Problem to work on - Once the line containing "Problem: Binder residues" is found in the records below, return it and each following line exactly, up to and including the line containing "Solution: Complex formation is predicted to be disfavoured, so", and nothing else.

Data supplied -
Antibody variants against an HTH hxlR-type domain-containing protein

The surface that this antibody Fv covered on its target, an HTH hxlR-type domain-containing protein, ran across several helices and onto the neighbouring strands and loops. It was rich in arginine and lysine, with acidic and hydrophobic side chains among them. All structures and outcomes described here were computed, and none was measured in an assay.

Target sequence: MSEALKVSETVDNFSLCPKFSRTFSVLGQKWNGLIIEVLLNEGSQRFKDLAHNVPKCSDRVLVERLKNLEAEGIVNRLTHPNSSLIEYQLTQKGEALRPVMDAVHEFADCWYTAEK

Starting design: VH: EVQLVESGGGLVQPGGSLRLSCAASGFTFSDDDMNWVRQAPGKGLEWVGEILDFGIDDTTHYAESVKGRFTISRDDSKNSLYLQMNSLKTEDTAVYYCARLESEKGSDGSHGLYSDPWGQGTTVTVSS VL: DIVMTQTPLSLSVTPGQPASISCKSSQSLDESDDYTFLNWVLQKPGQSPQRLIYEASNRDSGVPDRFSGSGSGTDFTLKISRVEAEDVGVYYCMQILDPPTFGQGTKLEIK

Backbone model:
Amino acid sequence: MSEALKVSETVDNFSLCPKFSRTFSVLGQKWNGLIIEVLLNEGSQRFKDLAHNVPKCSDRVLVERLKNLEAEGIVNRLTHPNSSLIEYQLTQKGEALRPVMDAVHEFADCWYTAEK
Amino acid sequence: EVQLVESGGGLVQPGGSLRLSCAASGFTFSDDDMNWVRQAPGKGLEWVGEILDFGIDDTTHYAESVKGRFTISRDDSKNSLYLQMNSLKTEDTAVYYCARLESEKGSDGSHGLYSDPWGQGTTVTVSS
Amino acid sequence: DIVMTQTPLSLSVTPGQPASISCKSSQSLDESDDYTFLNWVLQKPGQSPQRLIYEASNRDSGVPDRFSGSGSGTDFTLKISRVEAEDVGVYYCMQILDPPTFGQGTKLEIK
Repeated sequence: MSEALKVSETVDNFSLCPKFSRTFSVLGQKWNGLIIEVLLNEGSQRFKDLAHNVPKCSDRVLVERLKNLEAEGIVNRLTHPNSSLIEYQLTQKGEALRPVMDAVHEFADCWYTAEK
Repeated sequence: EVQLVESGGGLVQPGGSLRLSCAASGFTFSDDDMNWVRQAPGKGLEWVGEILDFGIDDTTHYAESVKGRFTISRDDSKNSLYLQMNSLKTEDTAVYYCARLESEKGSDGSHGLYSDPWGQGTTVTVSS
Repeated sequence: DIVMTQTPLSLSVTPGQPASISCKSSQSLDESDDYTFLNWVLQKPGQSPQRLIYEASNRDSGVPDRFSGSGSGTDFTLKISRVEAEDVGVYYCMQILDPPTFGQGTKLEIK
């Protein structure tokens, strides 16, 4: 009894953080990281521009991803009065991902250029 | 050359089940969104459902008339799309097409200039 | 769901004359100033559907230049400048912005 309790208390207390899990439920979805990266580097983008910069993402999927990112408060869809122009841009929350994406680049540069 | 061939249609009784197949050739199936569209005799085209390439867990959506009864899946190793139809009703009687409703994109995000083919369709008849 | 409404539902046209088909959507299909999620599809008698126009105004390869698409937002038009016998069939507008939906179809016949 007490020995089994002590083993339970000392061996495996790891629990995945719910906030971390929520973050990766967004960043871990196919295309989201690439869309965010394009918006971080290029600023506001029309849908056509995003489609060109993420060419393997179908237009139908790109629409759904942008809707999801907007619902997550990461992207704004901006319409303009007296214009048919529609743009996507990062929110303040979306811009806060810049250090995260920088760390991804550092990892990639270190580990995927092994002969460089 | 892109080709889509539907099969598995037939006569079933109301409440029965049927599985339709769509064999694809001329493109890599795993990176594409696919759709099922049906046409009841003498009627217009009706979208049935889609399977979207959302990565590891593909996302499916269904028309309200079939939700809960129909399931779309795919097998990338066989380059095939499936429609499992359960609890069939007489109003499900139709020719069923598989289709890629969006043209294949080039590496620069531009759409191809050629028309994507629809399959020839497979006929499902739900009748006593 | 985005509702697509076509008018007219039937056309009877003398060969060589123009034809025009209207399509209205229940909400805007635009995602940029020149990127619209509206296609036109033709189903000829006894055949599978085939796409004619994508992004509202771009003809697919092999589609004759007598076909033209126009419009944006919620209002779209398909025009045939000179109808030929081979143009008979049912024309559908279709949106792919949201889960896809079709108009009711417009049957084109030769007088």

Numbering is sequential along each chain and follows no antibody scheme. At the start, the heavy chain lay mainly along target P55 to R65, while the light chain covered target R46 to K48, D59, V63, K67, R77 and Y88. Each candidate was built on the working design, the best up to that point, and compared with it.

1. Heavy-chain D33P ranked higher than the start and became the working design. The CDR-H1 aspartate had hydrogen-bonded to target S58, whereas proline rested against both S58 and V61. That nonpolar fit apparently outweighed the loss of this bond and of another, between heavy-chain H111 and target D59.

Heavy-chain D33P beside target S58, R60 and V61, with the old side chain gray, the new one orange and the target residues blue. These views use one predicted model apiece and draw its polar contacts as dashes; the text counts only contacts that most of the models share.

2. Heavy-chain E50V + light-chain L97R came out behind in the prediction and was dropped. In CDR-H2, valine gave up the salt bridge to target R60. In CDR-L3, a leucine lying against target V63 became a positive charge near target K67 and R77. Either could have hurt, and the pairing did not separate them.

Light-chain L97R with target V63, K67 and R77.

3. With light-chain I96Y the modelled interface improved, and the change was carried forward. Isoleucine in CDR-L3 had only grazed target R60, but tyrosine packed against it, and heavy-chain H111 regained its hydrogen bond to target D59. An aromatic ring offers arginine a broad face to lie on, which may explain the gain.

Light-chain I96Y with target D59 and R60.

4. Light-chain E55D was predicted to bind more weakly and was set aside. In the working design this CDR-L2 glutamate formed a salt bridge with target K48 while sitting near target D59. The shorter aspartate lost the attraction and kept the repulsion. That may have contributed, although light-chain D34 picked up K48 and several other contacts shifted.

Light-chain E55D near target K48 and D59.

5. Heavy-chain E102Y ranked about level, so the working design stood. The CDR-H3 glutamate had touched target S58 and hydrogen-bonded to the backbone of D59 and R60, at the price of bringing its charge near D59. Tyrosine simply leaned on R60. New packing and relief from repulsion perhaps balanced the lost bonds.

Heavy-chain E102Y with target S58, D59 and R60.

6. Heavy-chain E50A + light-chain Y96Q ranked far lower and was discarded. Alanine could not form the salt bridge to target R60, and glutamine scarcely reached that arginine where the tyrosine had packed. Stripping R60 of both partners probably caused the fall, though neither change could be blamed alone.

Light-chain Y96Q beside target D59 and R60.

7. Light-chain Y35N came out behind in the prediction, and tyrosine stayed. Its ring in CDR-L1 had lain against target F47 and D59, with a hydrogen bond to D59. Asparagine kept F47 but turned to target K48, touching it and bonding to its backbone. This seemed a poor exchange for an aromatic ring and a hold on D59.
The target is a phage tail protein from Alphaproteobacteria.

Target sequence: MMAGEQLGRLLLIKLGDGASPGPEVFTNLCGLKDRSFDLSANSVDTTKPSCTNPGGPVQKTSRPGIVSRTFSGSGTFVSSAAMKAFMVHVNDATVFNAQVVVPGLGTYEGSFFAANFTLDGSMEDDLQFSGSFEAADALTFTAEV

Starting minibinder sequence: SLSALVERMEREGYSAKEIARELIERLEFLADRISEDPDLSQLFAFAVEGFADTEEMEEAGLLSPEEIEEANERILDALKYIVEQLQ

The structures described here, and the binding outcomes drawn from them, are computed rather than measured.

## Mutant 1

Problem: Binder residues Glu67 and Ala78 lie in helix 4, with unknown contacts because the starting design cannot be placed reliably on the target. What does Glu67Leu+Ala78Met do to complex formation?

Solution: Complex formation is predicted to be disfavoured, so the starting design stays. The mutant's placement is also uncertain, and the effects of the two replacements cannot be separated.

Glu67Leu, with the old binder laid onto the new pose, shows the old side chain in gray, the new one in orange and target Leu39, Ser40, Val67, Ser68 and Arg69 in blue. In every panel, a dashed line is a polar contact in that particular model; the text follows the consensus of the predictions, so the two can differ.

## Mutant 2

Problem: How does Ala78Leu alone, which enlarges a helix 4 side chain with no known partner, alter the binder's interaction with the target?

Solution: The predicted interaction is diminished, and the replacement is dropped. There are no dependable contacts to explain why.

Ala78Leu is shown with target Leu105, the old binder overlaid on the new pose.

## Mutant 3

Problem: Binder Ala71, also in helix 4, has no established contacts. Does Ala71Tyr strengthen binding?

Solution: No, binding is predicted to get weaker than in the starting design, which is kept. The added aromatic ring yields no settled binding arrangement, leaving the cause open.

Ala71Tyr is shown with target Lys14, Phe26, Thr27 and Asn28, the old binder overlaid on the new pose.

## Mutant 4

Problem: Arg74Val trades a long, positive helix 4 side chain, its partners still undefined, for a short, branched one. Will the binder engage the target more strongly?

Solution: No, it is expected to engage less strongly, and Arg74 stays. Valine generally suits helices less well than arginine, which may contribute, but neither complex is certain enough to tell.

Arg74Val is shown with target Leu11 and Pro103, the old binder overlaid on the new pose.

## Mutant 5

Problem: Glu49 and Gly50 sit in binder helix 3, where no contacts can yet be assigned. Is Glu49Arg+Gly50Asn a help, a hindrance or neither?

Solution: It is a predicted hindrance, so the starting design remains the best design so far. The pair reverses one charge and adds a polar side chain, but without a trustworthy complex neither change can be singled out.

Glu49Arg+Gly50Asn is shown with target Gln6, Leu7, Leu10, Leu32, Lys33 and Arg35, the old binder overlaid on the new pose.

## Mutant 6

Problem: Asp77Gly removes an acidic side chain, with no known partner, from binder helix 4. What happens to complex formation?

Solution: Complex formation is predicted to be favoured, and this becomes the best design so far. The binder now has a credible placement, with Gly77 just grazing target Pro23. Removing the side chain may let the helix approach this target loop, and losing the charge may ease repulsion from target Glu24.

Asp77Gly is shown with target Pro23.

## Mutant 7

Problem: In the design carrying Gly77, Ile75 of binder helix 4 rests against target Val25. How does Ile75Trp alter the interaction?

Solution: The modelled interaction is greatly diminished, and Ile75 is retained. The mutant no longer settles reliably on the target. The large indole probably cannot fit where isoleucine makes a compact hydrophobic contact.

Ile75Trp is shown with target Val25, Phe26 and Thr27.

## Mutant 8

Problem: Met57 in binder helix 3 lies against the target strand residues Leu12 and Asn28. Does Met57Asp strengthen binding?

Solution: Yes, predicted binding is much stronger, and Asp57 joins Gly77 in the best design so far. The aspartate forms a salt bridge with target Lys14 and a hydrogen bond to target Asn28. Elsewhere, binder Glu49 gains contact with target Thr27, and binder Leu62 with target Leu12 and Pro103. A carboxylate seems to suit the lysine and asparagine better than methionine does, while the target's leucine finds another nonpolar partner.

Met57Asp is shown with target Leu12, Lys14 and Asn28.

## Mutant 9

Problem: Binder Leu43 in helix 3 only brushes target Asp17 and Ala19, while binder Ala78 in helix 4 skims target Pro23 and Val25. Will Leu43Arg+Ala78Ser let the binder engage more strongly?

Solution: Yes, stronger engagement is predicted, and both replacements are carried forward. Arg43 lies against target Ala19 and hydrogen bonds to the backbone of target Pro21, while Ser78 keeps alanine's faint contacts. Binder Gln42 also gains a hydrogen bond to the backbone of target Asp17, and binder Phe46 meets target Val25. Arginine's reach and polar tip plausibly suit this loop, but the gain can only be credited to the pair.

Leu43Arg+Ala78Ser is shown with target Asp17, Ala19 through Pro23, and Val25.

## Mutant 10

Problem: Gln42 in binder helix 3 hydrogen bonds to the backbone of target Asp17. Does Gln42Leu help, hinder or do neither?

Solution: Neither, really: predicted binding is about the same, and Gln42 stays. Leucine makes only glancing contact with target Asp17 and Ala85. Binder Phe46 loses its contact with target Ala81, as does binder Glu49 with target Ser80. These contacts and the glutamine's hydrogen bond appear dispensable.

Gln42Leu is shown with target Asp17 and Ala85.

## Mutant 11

Response area -
Problem: Binder residues Glu67 and Ala78 lie in helix 4, with unknown contacts because the starting design cannot be placed reliably on the target. What does Glu67Leu+Ala78Met do to complex formation?

Solution: Complex formation is predicted to be disfavoured, so the starting design stays. The mutant's placement is also uncertain, and the effects of the two replacements cannot be separated.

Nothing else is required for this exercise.